健司の人工喉頭から、警告音にも似た排気音が漏れる。彼はショウタとの思い出という名の「バグ」を、出力に変えて燃やし尽くしていた。
(――感情を、消したのか。自分を自分たらしめていた『心』ごと、兵器に最適化したのか……!)
その思考を、ロシアのアタッカー、アンドレイの放った無慈悲な一撃が切り裂いた。
『トルネードショット・貫通』。空気をドリル状に巻き込み、対象の装甲を内部から引き千切る軍事規格の凶器が、最短経路でショウタの心臓を狙う。
ドォォォォォンッ!
ショウタは反射的に左腕で防御したが、着弾の衝撃波が肩の骨を激しく軋ませ、筋肉の繊維が音を立てて断裂する。
【ショウタ HP:50 → 25 / 警告:左腕の機能維持率が急落】
肺の奥が悲鳴を上げ、「ヒュー……」という絶望の喘鳴が、スタジアムの喧騒を突き抜けてアリーナに漏れ出した。
「……ショウタ。それ以上、前に出るな。お前が折れたら、この物語は終わる」
その時、血とオイルにまみれたボロボロの背中が、ショウタの視界を塞いだ。
清盛。
彼は既に全スタミナを使い果たし、全身の接合部から鮮血を滴らせながらも、アンドレイの次なる死の弾道をその身で受け止めるべく、地獄の門番のように立ちはだかっていた。
「……下がれ、エース。お前の左腕は、この汚れたマウンドを終わらせるために温存しろ。……盾なら、まだここに立っている」
バキィィィッ!
アンドレイの追撃が、無防備な清盛の脇腹を真っ正面から叩いた。肋骨が粉々に砕ける鈍い音が、アリーナの集音マイクを介して、十二万人の鼓膜に突き刺さる。
【清盛 HP:50 → 5 / 警告:生命維持の臨界点を突破】
清盛は膝を突くことさえ拒絶し、溢れ出す血を飲み込みながら、ショウタを振り返った。
「……見せろ。……野良犬が、システムの神を食い殺す……最初の一咬みを」
その瞬間、ショウタの中で何かが、決定的に爆ぜた。
自分への無力感でも、父への葛藤でもない。
――僕の「群れ」を、これ以上、傷つけさせてたまるか。
ドス黒いまでの「怒り」が、感覚を失っていた左腕に濁流となって流れ込む。
アドレナリンが血管を焼き、痺れはすべて、システムを焼き切るための強烈な「熱」へと変貌した。
「清盛さん。……もう、いいです。代わってください」
ショウタが放った声は、これまでのどの試合よりも低く、鋭利な刃物のように澄んでいた。
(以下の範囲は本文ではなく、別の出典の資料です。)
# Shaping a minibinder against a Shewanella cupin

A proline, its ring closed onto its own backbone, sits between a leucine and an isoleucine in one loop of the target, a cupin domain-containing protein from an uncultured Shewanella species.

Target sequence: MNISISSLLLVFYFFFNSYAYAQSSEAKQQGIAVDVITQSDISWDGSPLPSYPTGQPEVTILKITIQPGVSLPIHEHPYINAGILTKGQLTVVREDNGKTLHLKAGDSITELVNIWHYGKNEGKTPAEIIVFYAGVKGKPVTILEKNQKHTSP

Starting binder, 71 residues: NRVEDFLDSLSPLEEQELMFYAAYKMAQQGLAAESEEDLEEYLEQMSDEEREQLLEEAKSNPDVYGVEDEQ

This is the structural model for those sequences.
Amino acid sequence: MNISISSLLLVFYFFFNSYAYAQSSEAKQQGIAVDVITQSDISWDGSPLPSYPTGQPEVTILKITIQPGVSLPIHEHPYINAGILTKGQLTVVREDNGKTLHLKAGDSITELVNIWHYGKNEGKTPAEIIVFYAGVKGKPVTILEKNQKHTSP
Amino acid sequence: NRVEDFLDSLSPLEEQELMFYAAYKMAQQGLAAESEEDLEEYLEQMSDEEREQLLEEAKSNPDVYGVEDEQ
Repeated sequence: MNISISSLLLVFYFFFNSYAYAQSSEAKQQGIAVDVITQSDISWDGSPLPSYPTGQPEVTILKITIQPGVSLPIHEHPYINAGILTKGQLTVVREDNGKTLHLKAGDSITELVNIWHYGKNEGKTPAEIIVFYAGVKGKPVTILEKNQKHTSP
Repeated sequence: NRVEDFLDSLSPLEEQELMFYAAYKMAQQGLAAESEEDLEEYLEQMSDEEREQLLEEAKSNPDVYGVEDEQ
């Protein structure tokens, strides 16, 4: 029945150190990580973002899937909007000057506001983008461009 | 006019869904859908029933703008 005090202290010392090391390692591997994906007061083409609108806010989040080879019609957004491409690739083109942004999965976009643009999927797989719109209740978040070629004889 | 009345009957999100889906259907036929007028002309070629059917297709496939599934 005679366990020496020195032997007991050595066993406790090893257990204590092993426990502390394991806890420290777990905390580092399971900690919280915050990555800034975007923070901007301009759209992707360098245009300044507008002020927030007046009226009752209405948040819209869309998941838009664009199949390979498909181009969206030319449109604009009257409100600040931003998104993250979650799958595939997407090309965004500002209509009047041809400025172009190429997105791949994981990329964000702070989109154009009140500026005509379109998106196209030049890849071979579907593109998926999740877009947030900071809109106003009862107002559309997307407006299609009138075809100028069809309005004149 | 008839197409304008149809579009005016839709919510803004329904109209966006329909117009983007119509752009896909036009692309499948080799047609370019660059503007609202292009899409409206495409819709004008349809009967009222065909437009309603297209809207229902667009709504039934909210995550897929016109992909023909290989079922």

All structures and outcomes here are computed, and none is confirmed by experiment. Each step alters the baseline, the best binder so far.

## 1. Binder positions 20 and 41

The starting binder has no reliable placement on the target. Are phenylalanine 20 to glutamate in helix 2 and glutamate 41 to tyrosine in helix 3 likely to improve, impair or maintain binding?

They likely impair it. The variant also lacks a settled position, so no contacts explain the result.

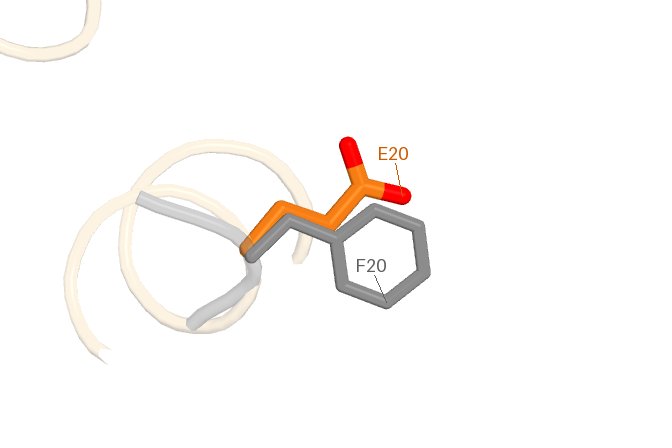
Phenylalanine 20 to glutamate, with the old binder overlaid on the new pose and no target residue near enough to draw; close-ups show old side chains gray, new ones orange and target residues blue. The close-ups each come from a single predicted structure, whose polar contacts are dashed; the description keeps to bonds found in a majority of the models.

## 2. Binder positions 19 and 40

彼は清盛の前に音もなく歩み出ると、父・健司の赤い光学レンズを、真っ向から、射殺すような瞳で見据えた。
「……来いよ、軍事規格。あんたがパージしたはずの『感情』が、どれほど重くて、どれほどあんたの計算をバグらせるか……その冷たい鉄の体に、今すぐ叩き込んでやる!」
左腕が、父のフォームを正確にトレースしながらも、全く別の「呪い」を孕んで深く引き絞られる。父の技術、仲間の犠牲、母の喘鳴。そのすべてが、一一点の殺意として統合された。
放たれた。
それはもはや、ドッヂボールの軌道ではなかった。
アリーナの慣性制御さえも無視し、空間を焦がしながら、ロシアの「正解」を焼き尽くすために放たれた、不条理な火炎そのものだった。